- Action item:
What are the lines, word for word, from the line with "Asp79 to Trp and Gln81 to Val, with" up to and including the line with "Gln81 to Val, shown" in the records below? Omit the pictures.

- Information:

== == ==

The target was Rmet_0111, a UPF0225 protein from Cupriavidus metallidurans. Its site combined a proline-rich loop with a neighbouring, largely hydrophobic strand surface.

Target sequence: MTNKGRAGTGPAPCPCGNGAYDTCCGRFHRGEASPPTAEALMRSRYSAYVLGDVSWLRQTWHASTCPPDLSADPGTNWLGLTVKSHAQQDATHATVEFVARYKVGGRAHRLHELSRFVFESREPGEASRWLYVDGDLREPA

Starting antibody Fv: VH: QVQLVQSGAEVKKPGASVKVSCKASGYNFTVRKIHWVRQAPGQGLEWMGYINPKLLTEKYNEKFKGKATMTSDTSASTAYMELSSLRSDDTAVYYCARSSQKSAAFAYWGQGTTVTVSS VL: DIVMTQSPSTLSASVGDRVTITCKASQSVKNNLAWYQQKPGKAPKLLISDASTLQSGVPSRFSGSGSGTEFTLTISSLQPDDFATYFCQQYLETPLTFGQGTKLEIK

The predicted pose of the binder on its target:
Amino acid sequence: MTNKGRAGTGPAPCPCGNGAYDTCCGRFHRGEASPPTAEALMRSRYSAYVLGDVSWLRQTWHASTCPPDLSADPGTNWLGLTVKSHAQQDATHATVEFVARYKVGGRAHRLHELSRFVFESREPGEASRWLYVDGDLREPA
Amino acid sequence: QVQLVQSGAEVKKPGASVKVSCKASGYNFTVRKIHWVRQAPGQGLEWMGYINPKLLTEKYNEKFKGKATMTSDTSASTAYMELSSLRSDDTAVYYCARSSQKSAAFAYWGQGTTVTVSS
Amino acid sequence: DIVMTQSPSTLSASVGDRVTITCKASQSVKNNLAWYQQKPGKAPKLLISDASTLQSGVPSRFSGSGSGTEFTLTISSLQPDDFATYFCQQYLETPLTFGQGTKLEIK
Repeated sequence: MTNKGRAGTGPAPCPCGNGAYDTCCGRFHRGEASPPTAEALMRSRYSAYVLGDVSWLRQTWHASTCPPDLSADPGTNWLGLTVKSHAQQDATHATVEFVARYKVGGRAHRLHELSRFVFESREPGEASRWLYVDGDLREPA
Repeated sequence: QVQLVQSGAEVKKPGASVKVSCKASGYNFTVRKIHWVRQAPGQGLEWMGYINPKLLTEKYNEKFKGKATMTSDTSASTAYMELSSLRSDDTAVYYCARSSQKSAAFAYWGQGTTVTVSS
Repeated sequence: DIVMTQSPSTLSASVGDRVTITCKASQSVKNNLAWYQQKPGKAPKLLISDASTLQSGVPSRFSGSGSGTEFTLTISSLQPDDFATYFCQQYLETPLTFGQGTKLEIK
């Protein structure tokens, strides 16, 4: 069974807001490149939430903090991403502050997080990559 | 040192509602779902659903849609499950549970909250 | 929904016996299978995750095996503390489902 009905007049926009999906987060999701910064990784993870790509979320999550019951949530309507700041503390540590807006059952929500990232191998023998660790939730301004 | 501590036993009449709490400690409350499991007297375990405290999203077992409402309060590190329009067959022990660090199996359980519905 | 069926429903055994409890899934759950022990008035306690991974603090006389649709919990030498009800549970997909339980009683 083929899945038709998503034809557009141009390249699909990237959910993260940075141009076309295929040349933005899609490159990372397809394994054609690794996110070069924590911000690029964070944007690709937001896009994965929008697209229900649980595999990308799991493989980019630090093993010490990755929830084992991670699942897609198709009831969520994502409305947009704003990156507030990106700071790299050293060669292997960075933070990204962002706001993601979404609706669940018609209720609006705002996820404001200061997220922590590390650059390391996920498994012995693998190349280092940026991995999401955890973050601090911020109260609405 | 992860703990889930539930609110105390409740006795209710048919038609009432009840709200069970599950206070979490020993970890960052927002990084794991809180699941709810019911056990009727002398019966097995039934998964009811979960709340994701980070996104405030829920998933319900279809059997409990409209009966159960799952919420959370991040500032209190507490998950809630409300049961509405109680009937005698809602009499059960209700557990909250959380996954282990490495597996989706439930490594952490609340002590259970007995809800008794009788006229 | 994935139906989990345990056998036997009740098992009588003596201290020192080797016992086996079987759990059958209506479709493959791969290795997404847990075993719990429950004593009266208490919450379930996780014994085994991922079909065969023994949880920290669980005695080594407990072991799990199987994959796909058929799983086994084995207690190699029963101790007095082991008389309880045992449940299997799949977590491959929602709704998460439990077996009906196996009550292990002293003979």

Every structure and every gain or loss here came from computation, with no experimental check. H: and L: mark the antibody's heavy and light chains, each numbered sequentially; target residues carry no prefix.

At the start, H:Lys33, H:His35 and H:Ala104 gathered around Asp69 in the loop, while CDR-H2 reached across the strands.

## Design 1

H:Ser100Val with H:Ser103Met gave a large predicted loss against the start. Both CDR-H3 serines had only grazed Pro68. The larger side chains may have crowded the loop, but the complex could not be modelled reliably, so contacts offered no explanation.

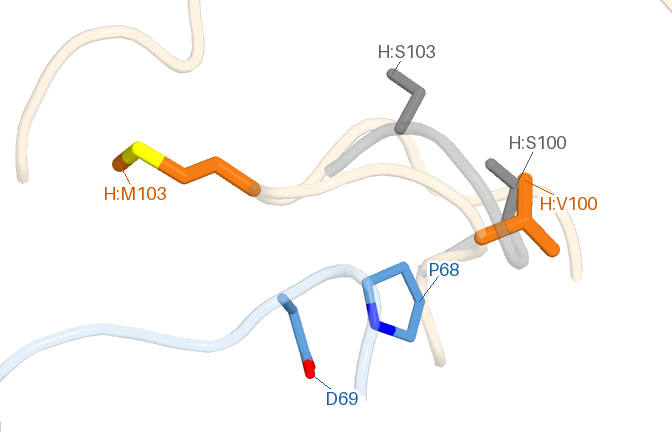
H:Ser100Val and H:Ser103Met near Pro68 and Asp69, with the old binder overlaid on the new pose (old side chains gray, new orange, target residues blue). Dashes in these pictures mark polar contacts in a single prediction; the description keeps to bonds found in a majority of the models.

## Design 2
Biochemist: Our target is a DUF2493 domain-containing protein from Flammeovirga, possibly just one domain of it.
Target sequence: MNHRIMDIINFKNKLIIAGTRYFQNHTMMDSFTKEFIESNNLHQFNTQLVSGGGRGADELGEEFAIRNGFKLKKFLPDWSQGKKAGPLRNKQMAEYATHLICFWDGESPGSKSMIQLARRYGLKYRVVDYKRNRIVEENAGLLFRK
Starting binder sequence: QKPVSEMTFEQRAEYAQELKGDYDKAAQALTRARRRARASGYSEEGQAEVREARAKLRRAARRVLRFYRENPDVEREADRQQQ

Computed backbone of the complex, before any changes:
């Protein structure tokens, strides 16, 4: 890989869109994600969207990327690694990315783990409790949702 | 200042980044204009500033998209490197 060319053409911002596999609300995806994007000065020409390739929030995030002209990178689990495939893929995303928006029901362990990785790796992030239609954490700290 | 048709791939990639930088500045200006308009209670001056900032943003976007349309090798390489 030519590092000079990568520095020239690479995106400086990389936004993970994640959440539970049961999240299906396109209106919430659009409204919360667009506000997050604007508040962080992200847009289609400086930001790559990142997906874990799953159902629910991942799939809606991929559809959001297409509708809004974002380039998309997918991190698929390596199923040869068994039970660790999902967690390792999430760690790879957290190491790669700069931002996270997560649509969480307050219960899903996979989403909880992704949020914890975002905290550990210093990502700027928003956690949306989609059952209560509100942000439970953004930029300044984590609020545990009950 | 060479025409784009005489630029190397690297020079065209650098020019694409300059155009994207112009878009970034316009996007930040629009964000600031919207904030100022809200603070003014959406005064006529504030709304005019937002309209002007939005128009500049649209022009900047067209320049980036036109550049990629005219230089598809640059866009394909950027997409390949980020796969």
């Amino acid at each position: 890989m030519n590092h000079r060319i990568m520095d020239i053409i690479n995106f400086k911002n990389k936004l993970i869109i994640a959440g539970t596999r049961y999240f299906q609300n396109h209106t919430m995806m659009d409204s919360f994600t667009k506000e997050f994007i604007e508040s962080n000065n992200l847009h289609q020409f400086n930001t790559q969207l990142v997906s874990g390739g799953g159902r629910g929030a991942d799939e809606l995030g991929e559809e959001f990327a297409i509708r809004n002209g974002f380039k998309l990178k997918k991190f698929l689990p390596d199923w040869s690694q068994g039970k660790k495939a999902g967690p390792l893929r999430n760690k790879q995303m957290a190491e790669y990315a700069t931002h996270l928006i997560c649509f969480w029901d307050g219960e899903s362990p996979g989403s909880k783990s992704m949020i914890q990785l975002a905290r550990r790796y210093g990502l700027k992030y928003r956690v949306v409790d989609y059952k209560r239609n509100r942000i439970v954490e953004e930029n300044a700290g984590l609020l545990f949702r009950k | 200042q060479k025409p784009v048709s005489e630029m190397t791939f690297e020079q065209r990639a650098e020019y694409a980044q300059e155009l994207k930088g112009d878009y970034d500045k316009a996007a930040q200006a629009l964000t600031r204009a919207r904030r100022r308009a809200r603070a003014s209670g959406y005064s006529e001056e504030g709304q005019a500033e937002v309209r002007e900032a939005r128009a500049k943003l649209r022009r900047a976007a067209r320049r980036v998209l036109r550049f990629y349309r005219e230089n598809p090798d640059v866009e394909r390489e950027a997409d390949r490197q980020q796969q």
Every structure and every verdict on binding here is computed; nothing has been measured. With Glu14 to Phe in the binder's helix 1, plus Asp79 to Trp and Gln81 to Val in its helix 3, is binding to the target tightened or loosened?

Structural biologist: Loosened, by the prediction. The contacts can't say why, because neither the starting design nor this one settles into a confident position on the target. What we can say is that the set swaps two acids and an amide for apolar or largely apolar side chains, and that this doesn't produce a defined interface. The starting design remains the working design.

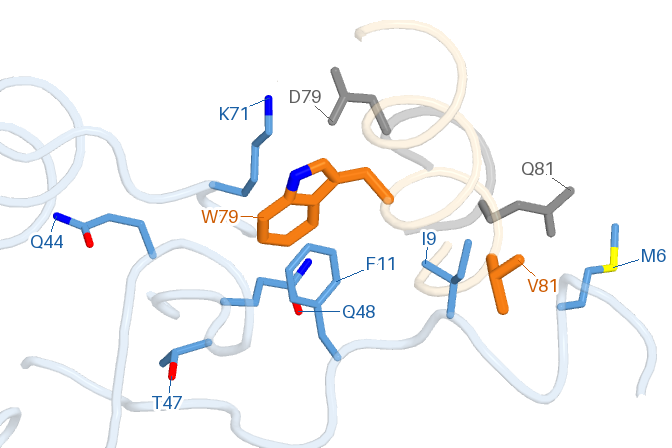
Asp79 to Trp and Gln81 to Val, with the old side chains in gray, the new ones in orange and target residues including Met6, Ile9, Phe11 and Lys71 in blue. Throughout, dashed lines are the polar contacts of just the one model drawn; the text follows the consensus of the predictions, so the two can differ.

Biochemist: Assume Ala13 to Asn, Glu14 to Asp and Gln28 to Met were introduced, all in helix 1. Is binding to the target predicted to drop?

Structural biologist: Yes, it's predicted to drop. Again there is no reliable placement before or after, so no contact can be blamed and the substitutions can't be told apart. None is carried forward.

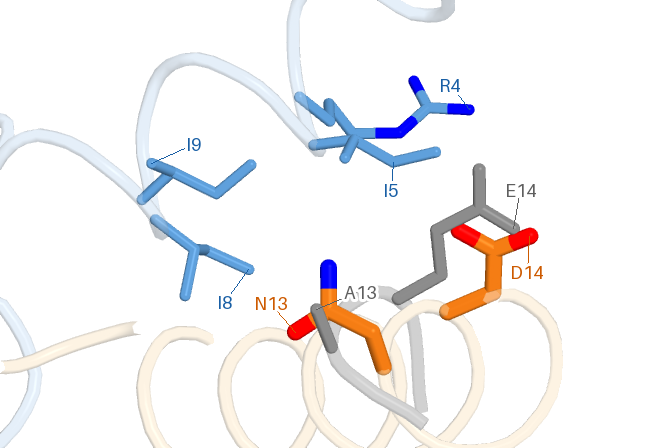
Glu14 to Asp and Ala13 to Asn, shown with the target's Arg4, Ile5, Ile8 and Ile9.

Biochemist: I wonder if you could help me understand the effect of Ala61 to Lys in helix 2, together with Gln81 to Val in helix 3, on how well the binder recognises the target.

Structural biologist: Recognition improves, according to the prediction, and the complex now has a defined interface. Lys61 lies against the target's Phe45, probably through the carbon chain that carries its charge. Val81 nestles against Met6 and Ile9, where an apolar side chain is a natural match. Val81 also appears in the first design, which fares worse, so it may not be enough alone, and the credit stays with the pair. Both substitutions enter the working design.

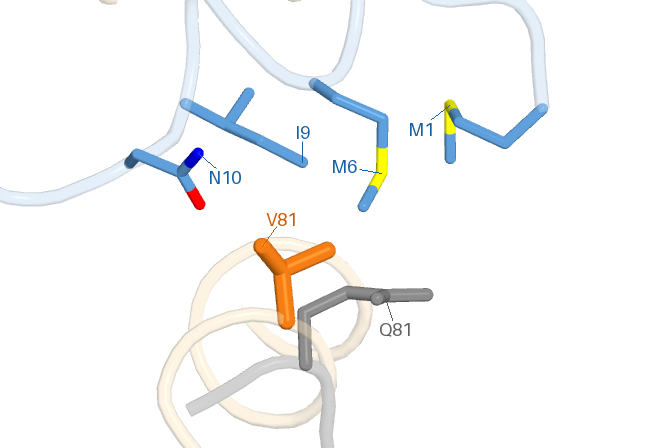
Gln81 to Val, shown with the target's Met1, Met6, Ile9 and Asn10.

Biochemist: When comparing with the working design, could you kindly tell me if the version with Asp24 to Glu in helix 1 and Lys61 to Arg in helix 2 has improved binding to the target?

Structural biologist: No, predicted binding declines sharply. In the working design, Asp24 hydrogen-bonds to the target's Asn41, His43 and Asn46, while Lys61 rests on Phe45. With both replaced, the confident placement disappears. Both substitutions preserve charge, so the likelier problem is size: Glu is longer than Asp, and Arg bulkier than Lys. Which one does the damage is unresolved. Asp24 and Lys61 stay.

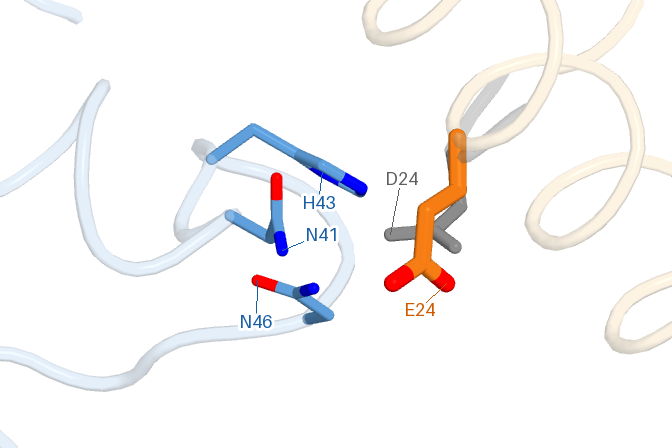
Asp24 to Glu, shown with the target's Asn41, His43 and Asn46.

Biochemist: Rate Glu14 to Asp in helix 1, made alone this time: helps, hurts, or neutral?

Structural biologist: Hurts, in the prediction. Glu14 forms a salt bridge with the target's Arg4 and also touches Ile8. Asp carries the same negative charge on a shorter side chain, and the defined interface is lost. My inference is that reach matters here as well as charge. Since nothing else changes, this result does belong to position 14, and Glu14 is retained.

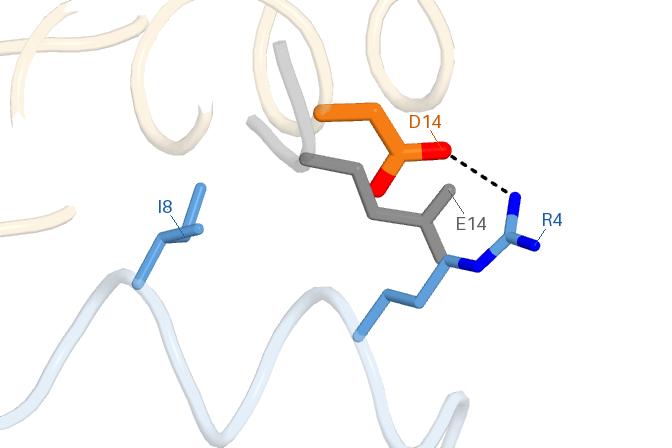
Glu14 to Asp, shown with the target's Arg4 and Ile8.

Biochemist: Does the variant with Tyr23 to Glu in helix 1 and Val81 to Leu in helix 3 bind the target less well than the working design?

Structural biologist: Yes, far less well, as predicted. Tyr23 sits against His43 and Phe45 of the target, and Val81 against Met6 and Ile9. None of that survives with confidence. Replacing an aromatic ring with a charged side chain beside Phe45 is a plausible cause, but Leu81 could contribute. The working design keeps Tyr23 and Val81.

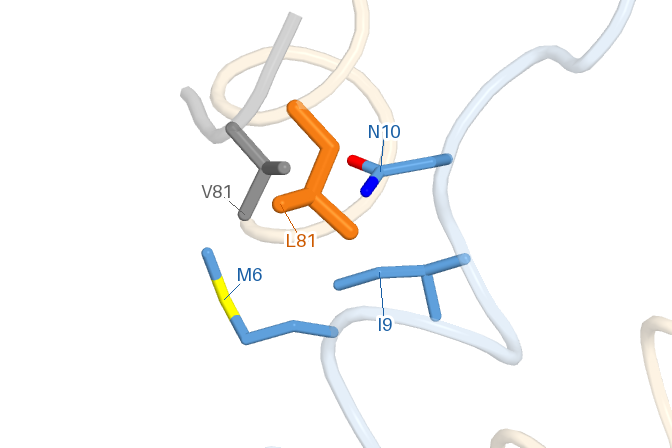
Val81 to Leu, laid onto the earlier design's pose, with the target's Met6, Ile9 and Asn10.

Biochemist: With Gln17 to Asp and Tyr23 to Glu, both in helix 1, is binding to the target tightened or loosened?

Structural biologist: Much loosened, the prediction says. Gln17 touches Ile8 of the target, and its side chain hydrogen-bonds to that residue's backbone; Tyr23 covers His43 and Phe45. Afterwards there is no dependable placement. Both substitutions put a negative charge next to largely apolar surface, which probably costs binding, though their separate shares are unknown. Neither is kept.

== == ==

- Response:
Asp79 to Trp and Gln81 to Val, with the old side chains in gray, the new ones in orange and target residues including Met6, Ile9, Phe11 and Lys71 in blue. Throughout, dashed lines are the polar contacts of just the one model drawn; the text follows the consensus of the predictions, so the two can differ.

Biochemist: Assume Ala13 to Asn, Glu14 to Asp and Gln28 to Met were introduced, all in helix 1. Is binding to the target predicted to drop?

Structural biologist: Yes, it's predicted to drop. Again there is no reliable placement before or after, so no contact can be blamed and the substitutions can't be told apart. None is carried forward.

Glu14 to Asp and Ala13 to Asn, shown with the target's Arg4, Ile5, Ile8 and Ile9.

Biochemist: I wonder if you could help me understand the effect of Ala61 to Lys in helix 2, together with Gln81 to Val in helix 3, on how well the binder recognises the target.

Structural biologist: Recognition improves, according to the prediction, and the complex now has a defined interface. Lys61 lies against the target's Phe45, probably through the carbon chain that carries its charge. Val81 nestles against Met6 and Ile9, where an apolar side chain is a natural match. Val81 also appears in the first design, which fares worse, so it may not be enough alone, and the credit stays with the pair. Both substitutions enter the working design.

Gln81 to Val, shown with the target's Met1, Met6, Ile9 and Asn10.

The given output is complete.